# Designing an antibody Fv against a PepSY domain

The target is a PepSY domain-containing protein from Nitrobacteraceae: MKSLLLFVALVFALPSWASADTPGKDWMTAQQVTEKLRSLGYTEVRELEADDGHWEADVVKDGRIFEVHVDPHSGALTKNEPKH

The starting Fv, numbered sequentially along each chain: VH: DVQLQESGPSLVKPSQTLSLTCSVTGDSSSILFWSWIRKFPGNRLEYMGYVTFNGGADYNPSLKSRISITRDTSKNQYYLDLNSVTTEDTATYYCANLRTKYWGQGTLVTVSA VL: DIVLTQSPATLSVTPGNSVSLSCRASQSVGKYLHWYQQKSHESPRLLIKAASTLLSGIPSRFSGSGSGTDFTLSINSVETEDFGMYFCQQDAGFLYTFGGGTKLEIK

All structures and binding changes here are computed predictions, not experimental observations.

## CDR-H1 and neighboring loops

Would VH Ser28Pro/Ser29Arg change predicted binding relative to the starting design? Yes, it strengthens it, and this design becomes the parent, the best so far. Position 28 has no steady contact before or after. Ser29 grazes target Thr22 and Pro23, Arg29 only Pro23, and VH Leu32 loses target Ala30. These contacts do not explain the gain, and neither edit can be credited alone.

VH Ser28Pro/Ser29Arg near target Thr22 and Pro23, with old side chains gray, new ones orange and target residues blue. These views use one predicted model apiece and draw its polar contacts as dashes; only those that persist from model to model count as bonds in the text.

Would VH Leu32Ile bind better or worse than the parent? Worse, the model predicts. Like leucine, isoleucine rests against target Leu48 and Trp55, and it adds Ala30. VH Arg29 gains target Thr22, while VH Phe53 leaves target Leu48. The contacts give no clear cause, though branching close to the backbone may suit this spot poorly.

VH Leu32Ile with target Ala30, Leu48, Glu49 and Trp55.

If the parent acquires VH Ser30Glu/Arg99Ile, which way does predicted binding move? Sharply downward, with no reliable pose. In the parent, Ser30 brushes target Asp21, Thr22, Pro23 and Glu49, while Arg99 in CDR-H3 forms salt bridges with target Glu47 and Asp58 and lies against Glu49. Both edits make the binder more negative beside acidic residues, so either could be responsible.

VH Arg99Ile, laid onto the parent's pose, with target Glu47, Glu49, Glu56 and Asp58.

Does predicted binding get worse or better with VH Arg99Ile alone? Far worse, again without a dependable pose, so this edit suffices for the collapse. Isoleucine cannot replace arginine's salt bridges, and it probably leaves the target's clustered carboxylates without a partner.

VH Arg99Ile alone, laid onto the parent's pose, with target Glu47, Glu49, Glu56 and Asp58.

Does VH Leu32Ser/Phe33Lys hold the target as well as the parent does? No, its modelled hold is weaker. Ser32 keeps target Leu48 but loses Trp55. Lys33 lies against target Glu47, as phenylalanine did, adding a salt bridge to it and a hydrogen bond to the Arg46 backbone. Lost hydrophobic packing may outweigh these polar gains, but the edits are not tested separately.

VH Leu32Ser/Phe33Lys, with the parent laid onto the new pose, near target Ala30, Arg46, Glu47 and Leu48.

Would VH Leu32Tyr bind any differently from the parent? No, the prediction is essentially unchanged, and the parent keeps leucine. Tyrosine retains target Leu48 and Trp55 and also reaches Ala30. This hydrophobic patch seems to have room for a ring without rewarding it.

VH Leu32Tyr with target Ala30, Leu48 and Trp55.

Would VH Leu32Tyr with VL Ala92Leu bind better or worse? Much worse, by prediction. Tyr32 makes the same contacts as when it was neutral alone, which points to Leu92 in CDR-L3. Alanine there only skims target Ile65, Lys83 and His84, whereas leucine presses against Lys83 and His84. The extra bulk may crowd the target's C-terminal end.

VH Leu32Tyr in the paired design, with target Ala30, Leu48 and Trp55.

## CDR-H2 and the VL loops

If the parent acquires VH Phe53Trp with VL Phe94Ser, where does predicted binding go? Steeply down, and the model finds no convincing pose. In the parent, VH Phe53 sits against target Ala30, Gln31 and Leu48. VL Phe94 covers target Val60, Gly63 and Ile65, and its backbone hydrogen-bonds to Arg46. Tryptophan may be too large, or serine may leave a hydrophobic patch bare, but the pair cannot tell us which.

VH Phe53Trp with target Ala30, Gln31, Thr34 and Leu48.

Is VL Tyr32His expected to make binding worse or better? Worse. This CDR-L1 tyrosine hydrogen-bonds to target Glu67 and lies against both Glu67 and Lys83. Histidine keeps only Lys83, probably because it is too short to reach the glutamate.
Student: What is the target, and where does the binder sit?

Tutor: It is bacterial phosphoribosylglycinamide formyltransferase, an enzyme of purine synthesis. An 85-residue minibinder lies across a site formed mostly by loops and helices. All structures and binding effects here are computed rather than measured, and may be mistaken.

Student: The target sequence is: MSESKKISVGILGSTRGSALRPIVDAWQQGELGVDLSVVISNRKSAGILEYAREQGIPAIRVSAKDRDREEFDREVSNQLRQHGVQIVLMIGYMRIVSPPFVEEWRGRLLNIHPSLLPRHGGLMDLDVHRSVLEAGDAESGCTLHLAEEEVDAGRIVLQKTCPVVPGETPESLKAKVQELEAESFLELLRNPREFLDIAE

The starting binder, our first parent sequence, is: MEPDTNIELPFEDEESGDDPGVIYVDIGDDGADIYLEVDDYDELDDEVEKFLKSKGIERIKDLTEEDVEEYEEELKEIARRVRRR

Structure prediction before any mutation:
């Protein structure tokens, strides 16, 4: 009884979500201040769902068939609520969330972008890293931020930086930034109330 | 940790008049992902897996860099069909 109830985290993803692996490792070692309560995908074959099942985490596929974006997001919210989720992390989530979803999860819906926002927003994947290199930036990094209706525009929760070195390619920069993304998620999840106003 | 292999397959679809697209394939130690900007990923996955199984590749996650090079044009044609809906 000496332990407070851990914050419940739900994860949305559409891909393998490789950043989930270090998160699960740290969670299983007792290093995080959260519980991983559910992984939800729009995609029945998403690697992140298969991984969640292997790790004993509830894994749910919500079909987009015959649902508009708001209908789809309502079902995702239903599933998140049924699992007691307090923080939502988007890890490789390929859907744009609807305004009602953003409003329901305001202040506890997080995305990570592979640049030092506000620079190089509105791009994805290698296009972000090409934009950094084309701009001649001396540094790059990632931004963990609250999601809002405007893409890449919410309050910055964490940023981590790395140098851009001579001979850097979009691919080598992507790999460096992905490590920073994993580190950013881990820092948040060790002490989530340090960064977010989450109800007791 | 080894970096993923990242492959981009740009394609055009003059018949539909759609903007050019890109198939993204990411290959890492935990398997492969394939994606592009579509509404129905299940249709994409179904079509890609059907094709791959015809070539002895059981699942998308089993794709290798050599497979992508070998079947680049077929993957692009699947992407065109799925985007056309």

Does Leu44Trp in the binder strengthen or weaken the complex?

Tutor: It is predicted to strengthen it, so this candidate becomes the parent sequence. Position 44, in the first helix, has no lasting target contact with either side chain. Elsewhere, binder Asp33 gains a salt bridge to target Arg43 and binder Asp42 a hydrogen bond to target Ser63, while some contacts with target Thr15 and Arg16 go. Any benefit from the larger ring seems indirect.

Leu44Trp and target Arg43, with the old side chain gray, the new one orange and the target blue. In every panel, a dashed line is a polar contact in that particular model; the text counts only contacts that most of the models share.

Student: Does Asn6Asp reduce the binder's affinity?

_Work request_. Every line above from the line with "## CDR-H2 and the VL loops" to the line with "Tutor: It is bacterial", both included, must be reproduced exactly, and no other line may appear.

_Output of the task_.
## CDR-H2 and the VL loops

If the parent acquires VH Phe53Trp with VL Phe94Ser, where does predicted binding go? Steeply down, and the model finds no convincing pose. In the parent, VH Phe53 sits against target Ala30, Gln31 and Leu48. VL Phe94 covers target Val60, Gly63 and Ile65, and its backbone hydrogen-bonds to Arg46. Tryptophan may be too large, or serine may leave a hydrophobic patch bare, but the pair cannot tell us which.

VH Phe53Trp with target Ala30, Gln31, Thr34 and Leu48.

Is VL Tyr32His expected to make binding worse or better? Worse. This CDR-L1 tyrosine hydrogen-bonds to target Glu67 and lies against both Glu67 and Lys83. Histidine keeps only Lys83, probably because it is too short to reach the glutamate.
Student: What is the target, and where does the binder sit?

Tutor: It is bacterial phosphoribosylglycinamide formyltransferase, an enzyme of purine synthesis. An 85-residue minibinder lies across a site formed mostly by loops and helices. All structures and binding effects here are computed rather than measured, and may be mistaken.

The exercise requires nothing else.